We see something similar in this week’s haftarah in which the general Barak and the rest of the men were overcome with fear of the Kena’ani army and their general Sisra. When the passuk says, “The caravans ceased, the travelers walked on crooked paths” (Shoftim 5:6), Rashi explains that this was because “the Jewish people were afraid to travel because of the enemy.” Normal life stopped because the people were paralyzed with fear.

And even when Devorah communicated the prophetic message that Hashem would deliver Kena’an into their hands, Barak was still afraid. He told her, “If you will go with me, then I will go, but if you will not go with me, I will not go” (ibid. 4:8). She agreed and thereby led the entire army to victory.

But this decisive defeat of the enemy’s will to fight came through another woman, Yael, who personally assassinated Sisra in his own tent! (ibid. 21). Devorah herself acknowledged the fact that Jewish women brought about the victory in the song she sang celebrating Hashem’s deliverance. She relates how life stopped for the Jewish people “until I, Devorah, rose up, until a mother of Israel rose up” (ibid. 5:7). Chazal tell us that the Jewish people’s victory in this war arose from the feminine side. They say the same thing about our victory on Purim, when victory also came through a Jewish woman, Esther.

How were Miriam, Devorah, Yael, and Esther able to revive the hopes of the Jewish people when no one else could? We see the power of a “mother of Israel” to inspire confidence, bravery, and strength in the people. While the men carried the physical weapons (כלי נשק), the Jewish mothers used something even more powerful than weapons, but which shares the same Hebrew root word: kisses – נשיקות. A mother has the power to speak to her children, her husband, or the entire Jewish people and tell them, “You can do it! Hashem is with you! You will succeed!”

After the salvation at the sea in this week’s parshah, the men proudly said, “I will sing to Hashem!” But where did they get the strength to sing? There is a backstory. When the passuk says, “And Miriam called out to them, ‘Sing to Hashem,’” who was she speaking to? The men? The women? Both? The word for “them” in the passuk is masculine, not feminine, which could indicate that Miriam was speaking only to the men, or, at the very least, to both men and women. According to one opinion in Chazal, Miriam was speaking not just to the women, but to Moshe and the elders.
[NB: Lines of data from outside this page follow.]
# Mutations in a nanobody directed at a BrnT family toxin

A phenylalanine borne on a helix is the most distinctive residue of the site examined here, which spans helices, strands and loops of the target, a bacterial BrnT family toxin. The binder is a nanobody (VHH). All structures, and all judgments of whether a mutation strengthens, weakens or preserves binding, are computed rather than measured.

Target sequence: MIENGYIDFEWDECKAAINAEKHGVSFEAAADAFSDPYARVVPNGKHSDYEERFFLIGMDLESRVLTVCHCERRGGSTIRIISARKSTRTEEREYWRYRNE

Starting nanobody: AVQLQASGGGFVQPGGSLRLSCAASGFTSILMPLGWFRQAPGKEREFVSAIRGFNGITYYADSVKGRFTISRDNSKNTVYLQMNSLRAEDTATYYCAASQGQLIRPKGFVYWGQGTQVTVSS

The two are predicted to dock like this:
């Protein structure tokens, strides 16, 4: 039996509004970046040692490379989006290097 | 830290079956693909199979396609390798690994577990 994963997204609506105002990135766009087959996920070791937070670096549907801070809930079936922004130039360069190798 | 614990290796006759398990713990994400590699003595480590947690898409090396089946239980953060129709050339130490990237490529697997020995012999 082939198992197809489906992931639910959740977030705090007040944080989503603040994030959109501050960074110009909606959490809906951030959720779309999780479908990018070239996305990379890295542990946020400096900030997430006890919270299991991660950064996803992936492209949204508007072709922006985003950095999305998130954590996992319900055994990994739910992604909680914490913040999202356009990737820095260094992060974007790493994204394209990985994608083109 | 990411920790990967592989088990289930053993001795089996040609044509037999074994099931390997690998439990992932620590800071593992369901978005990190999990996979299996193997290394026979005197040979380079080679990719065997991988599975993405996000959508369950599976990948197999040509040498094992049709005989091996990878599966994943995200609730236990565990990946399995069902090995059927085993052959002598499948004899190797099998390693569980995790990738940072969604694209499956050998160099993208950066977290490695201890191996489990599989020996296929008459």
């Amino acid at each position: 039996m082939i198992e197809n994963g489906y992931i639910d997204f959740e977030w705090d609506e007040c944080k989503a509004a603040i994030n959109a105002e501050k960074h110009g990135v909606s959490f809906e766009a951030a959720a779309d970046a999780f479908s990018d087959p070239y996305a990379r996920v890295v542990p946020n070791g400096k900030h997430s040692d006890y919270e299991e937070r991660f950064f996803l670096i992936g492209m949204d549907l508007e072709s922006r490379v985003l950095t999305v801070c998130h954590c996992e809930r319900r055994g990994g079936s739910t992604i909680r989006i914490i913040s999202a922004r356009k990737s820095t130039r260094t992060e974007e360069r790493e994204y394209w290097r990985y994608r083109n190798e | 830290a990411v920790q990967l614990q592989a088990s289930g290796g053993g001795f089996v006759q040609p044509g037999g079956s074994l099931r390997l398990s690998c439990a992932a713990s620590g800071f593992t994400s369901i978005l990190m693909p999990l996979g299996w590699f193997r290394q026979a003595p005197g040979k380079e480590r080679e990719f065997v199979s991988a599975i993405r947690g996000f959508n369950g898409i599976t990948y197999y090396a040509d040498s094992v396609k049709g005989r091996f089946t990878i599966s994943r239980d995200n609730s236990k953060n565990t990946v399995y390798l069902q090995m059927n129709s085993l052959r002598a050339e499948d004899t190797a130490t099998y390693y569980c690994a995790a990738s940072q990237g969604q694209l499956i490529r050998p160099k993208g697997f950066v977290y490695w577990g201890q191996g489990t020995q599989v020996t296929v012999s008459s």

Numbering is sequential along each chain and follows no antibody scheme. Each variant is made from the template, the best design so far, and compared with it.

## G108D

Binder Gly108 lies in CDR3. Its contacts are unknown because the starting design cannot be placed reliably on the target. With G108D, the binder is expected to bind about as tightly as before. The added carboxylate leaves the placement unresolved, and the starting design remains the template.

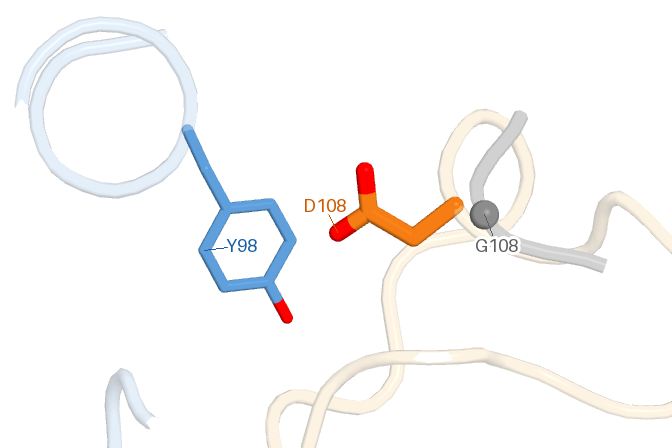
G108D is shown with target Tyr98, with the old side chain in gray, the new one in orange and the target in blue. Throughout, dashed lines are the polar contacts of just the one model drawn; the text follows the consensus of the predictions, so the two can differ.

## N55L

According to this opinion, the men received the strength to sing from Miriam, the woman who, as a child, had saved the Jewish people from despair of Pharaoh’s decree! Right after the song at the sea, Moshe told us, “If  you will listen to the voice of Hashem your G-d, do what is straight in His eyes, hearken to His mitzvos, and observe His laws, I will not place on you the entire sickness that I placed on Egypt” (Shmos 15:26). The passuk says “sickness,” singular, rather than sicknesses, plural. According to the seforim hakedoshim, she saved the Jewish people from the most debilitating sickness of all – despair. As a child, and again at the sea, she told her brothers and sisters, “Be alive! You can do it! Hashem is with us!”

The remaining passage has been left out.